Understood. Frankly, it was a high improbability to be assigned a new unlisted phone number which the man of the house was so sought after. Yet, we came to possess by "accident" a special number that many desperate people dial hoping to reach that special someone, the Pastor.
It breaks my heart to listen to message after message.
"My brother passed away unexpectedly, I wanted to see if you could do the funeral service. Please call me back."
Though still recovering from childhood phone phobia, I did call them back and left a message on their machine to let the person know their pastor no longer had this number. I didn't want them to feel abandoned in their grief.
Death after death rings our phone. We have more funeral requests than weddings. Life is sad for the pastor's sheep that can't find their earthly shepherd. The church's recording supposedly gives out our phone number. The congregants are starting to wonder why the pastor is never in. I spoke to one raspy-voiced lady three times on the phone telling her this was not the pastor's home, she called back twenty more times over the next two weeks.
A man with a voice like a sad violin confided on our machine, "I am having some big problems. Going through a tough time, and I need to talk to you."
Sometimes, callers just assume that I am Peggy, the pastor's wife, and start telling me that maybe we should send flowers to so and so. I get calls from travellers at motels. I get calls from other pastors with foreign accents. This pastor was well-connected, but remains elusive.

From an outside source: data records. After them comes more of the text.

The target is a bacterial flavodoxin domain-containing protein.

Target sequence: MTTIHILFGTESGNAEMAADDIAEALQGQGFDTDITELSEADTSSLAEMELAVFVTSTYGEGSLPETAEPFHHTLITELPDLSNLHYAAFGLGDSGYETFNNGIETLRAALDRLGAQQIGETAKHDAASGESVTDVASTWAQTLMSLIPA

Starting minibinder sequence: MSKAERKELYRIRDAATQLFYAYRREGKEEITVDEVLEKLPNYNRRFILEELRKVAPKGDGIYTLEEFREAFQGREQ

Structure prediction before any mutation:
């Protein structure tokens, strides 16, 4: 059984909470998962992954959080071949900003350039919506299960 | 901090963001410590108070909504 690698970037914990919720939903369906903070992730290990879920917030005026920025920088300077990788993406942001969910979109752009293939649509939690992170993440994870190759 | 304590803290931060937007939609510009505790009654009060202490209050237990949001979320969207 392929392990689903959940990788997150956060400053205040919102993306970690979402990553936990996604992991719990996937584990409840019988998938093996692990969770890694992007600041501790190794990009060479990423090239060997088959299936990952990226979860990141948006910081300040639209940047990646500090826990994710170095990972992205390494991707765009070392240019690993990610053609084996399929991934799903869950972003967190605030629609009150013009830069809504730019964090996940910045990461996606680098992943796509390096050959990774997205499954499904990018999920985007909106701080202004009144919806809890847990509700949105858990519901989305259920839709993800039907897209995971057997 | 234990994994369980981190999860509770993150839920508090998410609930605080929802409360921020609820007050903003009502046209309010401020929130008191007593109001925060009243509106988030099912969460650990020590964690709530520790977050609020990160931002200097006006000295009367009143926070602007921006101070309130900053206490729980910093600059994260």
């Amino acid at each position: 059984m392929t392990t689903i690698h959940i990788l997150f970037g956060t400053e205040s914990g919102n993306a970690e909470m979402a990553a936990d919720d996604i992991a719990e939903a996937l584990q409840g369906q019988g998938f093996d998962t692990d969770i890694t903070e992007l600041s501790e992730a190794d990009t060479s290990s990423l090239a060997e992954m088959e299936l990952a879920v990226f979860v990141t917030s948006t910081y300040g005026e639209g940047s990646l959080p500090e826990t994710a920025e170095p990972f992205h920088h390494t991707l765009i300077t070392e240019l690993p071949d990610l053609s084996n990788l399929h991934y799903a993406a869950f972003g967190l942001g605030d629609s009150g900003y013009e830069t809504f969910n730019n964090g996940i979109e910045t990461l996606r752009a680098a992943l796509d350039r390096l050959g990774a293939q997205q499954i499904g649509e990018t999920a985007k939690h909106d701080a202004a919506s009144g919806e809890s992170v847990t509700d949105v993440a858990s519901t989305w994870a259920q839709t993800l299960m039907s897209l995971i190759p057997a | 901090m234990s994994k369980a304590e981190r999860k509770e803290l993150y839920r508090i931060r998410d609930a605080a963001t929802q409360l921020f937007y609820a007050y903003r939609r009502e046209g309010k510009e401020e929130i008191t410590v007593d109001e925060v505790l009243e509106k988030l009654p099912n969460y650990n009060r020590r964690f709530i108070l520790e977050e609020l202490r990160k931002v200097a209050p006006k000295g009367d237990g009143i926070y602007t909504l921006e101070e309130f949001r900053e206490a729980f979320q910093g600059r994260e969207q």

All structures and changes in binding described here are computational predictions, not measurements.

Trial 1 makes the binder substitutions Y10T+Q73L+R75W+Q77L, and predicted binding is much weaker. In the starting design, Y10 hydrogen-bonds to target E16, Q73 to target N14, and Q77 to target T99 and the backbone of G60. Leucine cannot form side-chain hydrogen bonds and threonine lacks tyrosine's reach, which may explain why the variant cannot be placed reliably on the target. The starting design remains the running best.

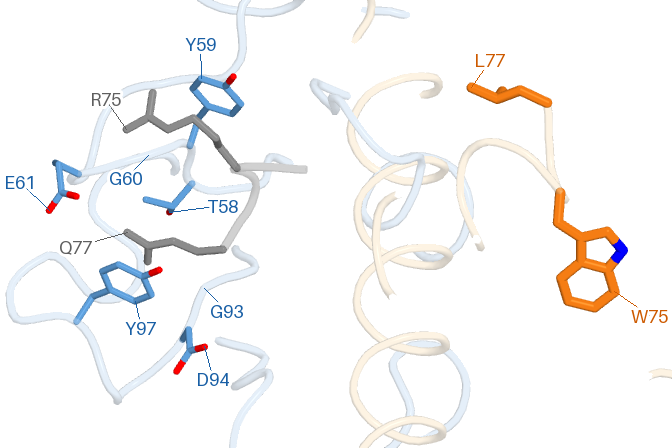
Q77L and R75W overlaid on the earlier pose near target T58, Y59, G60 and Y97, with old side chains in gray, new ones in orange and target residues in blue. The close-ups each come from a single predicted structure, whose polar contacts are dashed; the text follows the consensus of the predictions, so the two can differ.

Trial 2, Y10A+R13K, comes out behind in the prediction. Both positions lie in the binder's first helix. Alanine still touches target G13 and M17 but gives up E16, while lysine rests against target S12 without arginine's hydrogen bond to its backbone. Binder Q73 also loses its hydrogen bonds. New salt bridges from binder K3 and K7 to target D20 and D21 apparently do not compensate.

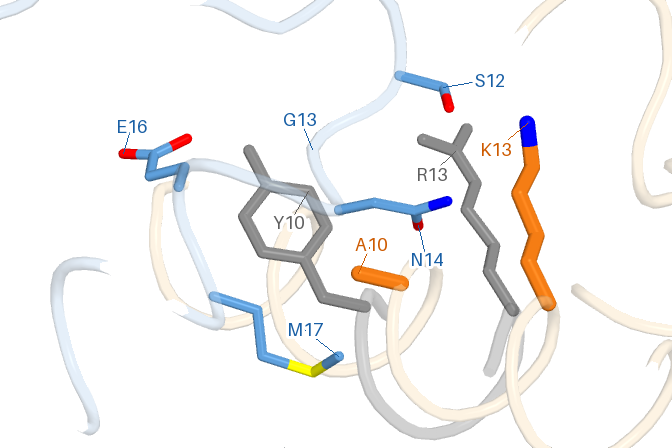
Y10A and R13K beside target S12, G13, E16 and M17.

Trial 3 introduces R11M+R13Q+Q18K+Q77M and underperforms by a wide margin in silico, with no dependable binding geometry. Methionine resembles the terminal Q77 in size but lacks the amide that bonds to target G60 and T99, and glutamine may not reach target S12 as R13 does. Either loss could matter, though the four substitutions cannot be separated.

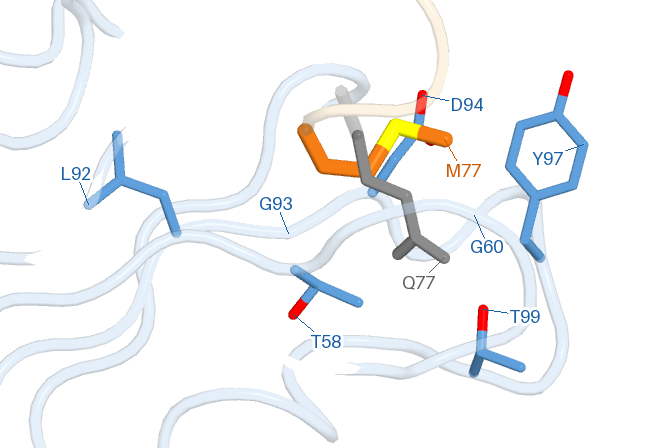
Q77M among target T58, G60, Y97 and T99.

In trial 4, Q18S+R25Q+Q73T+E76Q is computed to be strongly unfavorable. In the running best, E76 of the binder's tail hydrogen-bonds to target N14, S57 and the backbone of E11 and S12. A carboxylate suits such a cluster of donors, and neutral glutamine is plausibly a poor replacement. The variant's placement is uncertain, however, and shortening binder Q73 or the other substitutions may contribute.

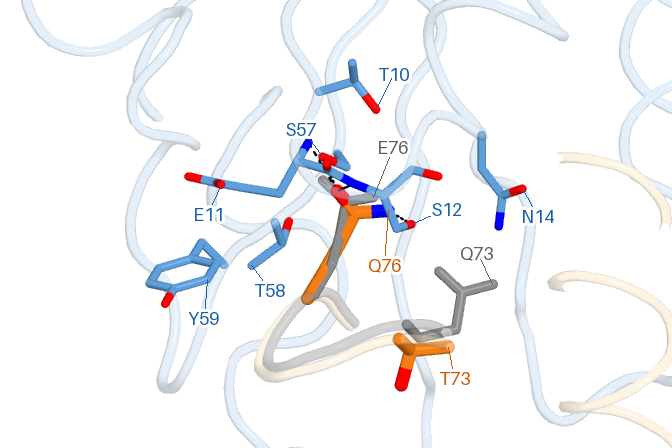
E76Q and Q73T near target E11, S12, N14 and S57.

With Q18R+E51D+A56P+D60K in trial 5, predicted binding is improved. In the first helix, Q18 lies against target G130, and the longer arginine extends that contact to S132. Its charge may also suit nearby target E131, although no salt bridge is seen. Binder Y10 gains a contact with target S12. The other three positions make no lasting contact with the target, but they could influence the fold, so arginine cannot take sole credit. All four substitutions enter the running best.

I have come to see how every pastor is a public servant first and foremost, like my Ben. The similarities go on, a pastor is a binder of the broken, a defender of the weak, an authority in his field, a listening ear and a provider of counsel to diminish pain and suffering. Likewise, me thinks a pastor is most contacted after office hours.
Isn't it God's sense of humor to give us a pastor's number, so both phones can be ringing at once. As Ben tends to his patients, I wonder if I am suppose to have a praying ministry with these strangers on the phone that leave haunting cries for help. After all, under the new covenant, every single Christians is commissioned as "a chosen people, a royal priesthood, a holy nation, God's special possession, that you may declare the praises of him who called you out of darkness into his wonderful light." (1 Peter 2:9)
So if you call our house and ask to speak to the pastor, maybe one of these days I will say, "He's not here, but can I pray for you?"